--- DATASET CONTENT Enclosed Below ---

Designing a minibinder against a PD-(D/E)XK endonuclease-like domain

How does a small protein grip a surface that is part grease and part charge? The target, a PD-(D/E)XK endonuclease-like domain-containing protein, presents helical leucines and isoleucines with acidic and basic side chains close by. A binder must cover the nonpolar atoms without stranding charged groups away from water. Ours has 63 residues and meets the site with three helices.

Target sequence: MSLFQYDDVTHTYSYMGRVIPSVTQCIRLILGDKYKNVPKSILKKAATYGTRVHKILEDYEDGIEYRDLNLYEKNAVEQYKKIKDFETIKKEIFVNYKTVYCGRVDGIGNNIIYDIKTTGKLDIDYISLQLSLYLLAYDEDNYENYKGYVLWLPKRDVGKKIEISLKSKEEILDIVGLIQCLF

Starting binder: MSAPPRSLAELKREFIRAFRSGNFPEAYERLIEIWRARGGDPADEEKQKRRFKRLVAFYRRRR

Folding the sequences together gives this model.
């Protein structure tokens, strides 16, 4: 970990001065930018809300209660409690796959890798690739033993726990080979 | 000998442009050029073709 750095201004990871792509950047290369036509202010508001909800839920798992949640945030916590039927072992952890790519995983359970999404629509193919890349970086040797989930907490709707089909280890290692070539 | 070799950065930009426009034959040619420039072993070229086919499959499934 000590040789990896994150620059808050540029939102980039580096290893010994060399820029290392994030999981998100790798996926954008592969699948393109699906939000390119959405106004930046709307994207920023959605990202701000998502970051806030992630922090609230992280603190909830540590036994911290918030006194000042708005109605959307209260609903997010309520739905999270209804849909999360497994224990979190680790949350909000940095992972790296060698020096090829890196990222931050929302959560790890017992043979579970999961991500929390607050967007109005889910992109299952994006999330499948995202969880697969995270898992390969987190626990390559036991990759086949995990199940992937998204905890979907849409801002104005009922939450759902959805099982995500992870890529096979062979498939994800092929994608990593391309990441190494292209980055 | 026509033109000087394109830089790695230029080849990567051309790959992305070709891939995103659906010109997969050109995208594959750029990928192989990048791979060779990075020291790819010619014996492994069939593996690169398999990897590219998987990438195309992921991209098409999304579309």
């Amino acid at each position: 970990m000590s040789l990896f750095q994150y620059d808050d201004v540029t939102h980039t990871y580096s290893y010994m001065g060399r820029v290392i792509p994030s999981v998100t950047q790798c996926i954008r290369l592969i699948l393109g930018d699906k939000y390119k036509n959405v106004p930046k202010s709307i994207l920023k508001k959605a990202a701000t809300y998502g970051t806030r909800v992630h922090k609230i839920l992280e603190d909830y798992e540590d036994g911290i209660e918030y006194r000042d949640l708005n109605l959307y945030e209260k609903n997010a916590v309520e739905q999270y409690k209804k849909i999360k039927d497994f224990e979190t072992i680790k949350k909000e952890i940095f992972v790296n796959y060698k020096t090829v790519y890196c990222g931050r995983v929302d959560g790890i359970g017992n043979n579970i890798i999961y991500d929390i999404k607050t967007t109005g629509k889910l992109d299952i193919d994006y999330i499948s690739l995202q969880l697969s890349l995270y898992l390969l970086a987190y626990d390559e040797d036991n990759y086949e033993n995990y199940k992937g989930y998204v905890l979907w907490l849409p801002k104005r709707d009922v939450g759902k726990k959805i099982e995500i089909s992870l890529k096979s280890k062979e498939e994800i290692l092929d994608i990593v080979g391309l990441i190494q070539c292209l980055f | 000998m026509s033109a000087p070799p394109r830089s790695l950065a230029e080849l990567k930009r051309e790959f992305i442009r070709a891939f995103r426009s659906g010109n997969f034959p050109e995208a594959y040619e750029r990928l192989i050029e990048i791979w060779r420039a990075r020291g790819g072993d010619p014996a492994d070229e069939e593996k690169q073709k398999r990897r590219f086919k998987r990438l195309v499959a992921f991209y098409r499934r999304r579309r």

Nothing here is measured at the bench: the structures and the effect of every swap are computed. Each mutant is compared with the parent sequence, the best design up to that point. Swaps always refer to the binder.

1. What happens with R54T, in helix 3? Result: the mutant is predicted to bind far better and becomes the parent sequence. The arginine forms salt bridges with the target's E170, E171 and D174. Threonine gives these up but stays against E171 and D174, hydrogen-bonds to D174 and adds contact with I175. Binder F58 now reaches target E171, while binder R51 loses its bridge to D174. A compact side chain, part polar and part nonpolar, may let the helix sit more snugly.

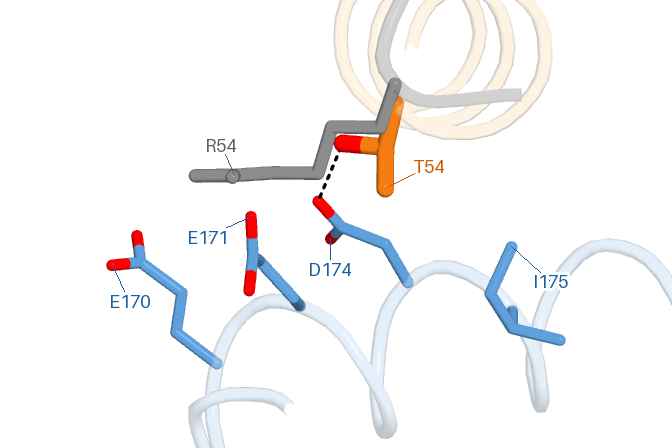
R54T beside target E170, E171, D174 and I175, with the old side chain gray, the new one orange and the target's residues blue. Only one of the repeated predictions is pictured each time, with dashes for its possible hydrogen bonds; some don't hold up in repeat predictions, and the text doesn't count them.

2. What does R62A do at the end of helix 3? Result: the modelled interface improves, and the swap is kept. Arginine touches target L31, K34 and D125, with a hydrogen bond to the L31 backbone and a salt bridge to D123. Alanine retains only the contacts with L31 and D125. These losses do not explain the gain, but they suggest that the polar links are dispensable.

--- End of Enclosed DATASET CONTENT ---

TASK
Look for the word "bridge" throughout the material above and copy every line that has it.

TASK RESPONSE
1. What happens with R54T, in helix 3? Result: the mutant is predicted to bind far better and becomes the parent sequence. The arginine forms salt bridges with the target's E170, E171 and D174. Threonine gives these up but stays against E171 and D174, hydrogen-bonds to D174 and adds contact with I175. Binder F58 now reaches target E171, while binder R51 loses its bridge to D174. A compact side chain, part polar and part nonpolar, may let the helix sit more snugly.
2. What does R62A do at the end of helix 3? Result: the modelled interface improves, and the swap is kept. Arginine touches target L31, K34 and D125, with a hydrogen bond to the L31 backbone and a salt bridge to D123. Alanine retains only the contacts with L31 and D125. These losses do not explain the gain, but they suggest that the polar links are dispensable.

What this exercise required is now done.